Embora a Bioética não possua uma fórmula pronta e aplicável, ela busca estudar cada caso para promover a plenitude da vida humana em um contexto global, levando em consideração tudo o que o conhecimento gerou nas outras áreas do saber. Já a Teologia contextual é mais sensível aos valores do evangelho e, por isso, afetuosa aos vulneráveis. Ela cumpre o papel de denunciar as estruturas de poder e fazer a revelação divina manifestar-se no tempo e no espaço, sendo a voz, a escuta, o abraço e o apoio que mantém a esperança dos mais vulneráveis.
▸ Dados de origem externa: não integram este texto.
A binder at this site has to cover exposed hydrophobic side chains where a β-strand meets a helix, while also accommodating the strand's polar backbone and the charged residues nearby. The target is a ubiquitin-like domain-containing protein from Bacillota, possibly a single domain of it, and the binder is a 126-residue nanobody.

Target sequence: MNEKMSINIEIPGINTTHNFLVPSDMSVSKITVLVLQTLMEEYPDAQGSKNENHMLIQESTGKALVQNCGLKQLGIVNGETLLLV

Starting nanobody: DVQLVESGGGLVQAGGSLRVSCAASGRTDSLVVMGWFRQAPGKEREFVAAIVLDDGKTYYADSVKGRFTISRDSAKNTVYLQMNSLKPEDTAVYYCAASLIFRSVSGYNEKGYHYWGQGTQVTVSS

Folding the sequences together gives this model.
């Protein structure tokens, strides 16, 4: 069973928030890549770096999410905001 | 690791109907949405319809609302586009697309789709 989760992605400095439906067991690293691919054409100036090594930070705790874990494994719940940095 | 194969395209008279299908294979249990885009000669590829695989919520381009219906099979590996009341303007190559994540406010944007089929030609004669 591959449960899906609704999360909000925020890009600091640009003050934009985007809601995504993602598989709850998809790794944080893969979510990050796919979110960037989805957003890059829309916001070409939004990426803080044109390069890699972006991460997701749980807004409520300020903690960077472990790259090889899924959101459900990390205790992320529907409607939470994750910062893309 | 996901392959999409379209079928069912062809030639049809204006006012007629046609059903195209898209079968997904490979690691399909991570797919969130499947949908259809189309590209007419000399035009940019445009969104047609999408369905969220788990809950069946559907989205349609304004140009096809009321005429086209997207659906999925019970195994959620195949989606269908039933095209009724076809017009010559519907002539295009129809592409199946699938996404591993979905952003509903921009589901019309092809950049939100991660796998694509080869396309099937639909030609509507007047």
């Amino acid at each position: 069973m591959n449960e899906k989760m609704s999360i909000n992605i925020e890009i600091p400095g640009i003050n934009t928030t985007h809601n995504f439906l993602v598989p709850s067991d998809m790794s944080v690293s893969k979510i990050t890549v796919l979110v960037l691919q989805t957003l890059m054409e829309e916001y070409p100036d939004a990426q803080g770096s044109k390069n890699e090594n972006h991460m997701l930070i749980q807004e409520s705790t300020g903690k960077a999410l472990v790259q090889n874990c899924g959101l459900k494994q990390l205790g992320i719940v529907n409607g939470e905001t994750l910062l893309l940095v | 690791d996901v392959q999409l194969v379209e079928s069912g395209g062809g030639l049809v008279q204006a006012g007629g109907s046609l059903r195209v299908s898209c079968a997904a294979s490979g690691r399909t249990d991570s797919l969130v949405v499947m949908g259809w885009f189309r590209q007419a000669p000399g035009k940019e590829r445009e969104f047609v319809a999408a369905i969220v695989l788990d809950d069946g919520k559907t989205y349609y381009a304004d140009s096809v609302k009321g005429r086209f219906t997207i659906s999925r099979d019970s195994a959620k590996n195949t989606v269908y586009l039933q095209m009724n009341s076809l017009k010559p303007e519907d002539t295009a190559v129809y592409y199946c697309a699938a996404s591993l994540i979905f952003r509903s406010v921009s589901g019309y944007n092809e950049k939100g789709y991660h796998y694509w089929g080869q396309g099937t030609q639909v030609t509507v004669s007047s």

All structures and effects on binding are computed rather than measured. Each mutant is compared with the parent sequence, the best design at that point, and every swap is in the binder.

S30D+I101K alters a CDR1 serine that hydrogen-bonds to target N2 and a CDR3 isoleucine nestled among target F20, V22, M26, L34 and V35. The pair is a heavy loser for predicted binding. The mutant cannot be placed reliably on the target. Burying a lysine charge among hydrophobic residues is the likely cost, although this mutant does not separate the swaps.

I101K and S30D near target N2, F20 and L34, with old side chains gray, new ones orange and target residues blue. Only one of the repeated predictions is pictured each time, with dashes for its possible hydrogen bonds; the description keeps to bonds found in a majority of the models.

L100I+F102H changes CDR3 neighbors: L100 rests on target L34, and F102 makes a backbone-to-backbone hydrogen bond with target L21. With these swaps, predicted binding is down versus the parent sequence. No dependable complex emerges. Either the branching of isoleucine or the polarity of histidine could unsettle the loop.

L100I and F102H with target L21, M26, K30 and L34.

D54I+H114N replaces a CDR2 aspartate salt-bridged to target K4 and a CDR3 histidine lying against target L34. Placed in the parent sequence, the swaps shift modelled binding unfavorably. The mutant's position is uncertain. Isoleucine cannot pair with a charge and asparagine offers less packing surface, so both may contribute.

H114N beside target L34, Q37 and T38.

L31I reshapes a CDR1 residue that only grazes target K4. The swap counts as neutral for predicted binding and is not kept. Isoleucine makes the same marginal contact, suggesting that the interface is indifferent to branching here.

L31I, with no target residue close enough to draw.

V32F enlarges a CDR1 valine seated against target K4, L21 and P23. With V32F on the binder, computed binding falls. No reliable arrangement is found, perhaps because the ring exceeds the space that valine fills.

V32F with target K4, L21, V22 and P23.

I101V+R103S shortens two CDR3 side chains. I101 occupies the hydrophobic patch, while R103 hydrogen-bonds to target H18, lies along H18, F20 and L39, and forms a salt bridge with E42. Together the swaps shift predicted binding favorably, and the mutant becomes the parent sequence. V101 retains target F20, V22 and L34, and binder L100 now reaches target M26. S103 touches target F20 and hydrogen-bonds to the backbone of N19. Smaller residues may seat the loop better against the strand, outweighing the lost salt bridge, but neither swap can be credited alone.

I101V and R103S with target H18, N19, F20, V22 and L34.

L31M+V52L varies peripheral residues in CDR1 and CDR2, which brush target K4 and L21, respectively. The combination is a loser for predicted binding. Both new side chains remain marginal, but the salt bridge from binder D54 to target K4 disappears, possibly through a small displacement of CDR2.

É importante refletir sobre a situação dos vulneráveis no Brasil, que foi agravada em nome de um discurso moralista e segregador, alimentado pelas grandes corporações evangélicas com influência e sustentação do poder. Esse discurso parece ter sido alimentado pelas grandes corporações evangélicas com influência e sustentação do poder (PY, 2020), mesmo que isso signifique a destruição de vidas em todas as suas dimensões. Diante disso, a Teologia contextual e a Bioética de intervenção assumem um grande desafio social na promoção da justiça, especialmente a justiça social.